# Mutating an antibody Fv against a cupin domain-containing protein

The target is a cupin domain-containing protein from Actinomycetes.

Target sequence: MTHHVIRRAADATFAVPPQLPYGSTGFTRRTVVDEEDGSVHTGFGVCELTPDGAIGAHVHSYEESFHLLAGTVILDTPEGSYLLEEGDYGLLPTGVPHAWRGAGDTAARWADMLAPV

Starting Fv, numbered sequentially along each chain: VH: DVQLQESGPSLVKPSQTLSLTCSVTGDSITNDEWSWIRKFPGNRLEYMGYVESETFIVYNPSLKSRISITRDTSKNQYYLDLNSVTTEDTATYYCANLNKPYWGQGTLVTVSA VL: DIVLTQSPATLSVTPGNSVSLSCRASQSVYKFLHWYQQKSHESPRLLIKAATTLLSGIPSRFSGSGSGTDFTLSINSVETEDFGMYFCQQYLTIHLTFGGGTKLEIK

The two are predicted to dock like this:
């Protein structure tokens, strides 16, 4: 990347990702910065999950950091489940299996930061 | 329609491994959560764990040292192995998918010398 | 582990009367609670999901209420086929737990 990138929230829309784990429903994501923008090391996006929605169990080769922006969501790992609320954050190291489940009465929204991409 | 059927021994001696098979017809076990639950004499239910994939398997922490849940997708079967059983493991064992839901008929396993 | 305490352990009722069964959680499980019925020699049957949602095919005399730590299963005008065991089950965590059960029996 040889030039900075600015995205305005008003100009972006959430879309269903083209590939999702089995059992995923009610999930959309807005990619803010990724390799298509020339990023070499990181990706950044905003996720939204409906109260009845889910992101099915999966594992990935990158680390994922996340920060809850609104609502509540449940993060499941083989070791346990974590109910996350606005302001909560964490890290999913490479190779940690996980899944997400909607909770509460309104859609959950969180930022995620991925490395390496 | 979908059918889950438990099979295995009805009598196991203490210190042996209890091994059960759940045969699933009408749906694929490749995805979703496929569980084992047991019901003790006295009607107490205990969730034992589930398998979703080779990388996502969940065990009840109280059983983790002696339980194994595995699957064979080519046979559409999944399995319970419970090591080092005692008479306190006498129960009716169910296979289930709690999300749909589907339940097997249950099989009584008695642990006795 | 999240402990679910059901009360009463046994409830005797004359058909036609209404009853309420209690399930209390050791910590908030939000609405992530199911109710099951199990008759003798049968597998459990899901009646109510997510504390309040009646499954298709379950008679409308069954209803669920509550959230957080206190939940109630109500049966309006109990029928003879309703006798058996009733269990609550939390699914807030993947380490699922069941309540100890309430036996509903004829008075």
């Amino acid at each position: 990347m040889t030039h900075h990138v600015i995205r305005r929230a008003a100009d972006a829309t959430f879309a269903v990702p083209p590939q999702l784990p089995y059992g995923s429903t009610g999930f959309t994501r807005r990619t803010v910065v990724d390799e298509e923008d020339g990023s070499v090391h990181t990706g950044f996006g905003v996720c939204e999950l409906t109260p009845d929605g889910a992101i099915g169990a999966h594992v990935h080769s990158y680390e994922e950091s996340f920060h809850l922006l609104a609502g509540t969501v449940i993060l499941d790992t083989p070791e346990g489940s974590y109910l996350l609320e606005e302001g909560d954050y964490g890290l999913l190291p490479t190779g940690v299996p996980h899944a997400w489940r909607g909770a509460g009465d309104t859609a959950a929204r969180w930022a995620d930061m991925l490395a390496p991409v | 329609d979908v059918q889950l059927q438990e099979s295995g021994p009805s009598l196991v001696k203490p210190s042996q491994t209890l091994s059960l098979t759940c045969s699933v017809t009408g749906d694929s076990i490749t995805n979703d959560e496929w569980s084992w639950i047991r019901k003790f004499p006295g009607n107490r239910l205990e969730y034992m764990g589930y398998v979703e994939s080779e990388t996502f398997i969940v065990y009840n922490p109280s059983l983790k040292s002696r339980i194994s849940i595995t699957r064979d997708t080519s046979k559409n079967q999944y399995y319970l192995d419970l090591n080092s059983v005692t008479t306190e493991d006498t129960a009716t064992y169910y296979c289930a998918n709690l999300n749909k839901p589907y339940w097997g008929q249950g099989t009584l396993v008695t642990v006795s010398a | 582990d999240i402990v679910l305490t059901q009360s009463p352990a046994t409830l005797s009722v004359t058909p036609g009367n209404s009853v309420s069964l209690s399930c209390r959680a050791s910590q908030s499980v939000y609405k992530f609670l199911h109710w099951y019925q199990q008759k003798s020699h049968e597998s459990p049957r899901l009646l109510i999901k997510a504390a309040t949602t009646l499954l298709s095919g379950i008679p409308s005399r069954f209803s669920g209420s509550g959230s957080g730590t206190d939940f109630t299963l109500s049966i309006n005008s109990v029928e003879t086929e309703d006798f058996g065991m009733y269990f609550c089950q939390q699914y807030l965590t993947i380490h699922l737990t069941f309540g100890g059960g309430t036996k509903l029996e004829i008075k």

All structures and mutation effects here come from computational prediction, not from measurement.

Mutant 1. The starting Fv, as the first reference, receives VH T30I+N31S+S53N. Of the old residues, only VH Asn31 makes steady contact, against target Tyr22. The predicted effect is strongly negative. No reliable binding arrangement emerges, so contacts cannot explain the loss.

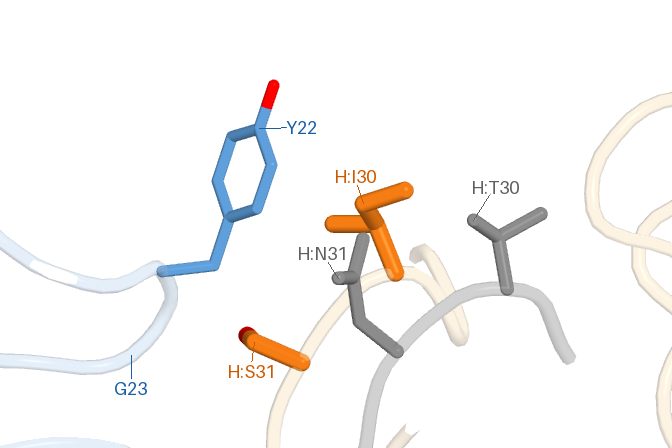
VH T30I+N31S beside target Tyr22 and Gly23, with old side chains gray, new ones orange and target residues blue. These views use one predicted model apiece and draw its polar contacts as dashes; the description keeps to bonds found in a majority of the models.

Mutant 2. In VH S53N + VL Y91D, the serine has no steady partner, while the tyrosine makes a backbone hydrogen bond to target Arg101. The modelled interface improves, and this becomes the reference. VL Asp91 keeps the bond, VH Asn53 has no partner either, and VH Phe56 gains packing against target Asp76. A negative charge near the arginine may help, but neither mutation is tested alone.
= = = = = = =
Where the line with "The two are" ends, your copy should end too; please return exactly the lines from the first line of the data through it.

SOLUTION FOR THIS TASK |
# Mutating an antibody Fv against a cupin domain-containing protein

The target is a cupin domain-containing protein from Actinomycetes.

Target sequence: MTHHVIRRAADATFAVPPQLPYGSTGFTRRTVVDEEDGSVHTGFGVCELTPDGAIGAHVHSYEESFHLLAGTVILDTPEGSYLLEEGDYGLLPTGVPHAWRGAGDTAARWADMLAPV

Starting Fv, numbered sequentially along each chain: VH: DVQLQESGPSLVKPSQTLSLTCSVTGDSITNDEWSWIRKFPGNRLEYMGYVESETFIVYNPSLKSRISITRDTSKNQYYLDLNSVTTEDTATYYCANLNKPYWGQGTLVTVSA VL: DIVLTQSPATLSVTPGNSVSLSCRASQSVYKFLHWYQQKSHESPRLLIKAATTLLSGIPSRFSGSGSGTDFTLSINSVETEDFGMYFCQQYLTIHLTFGGGTKLEIK

The two are predicted to dock like this:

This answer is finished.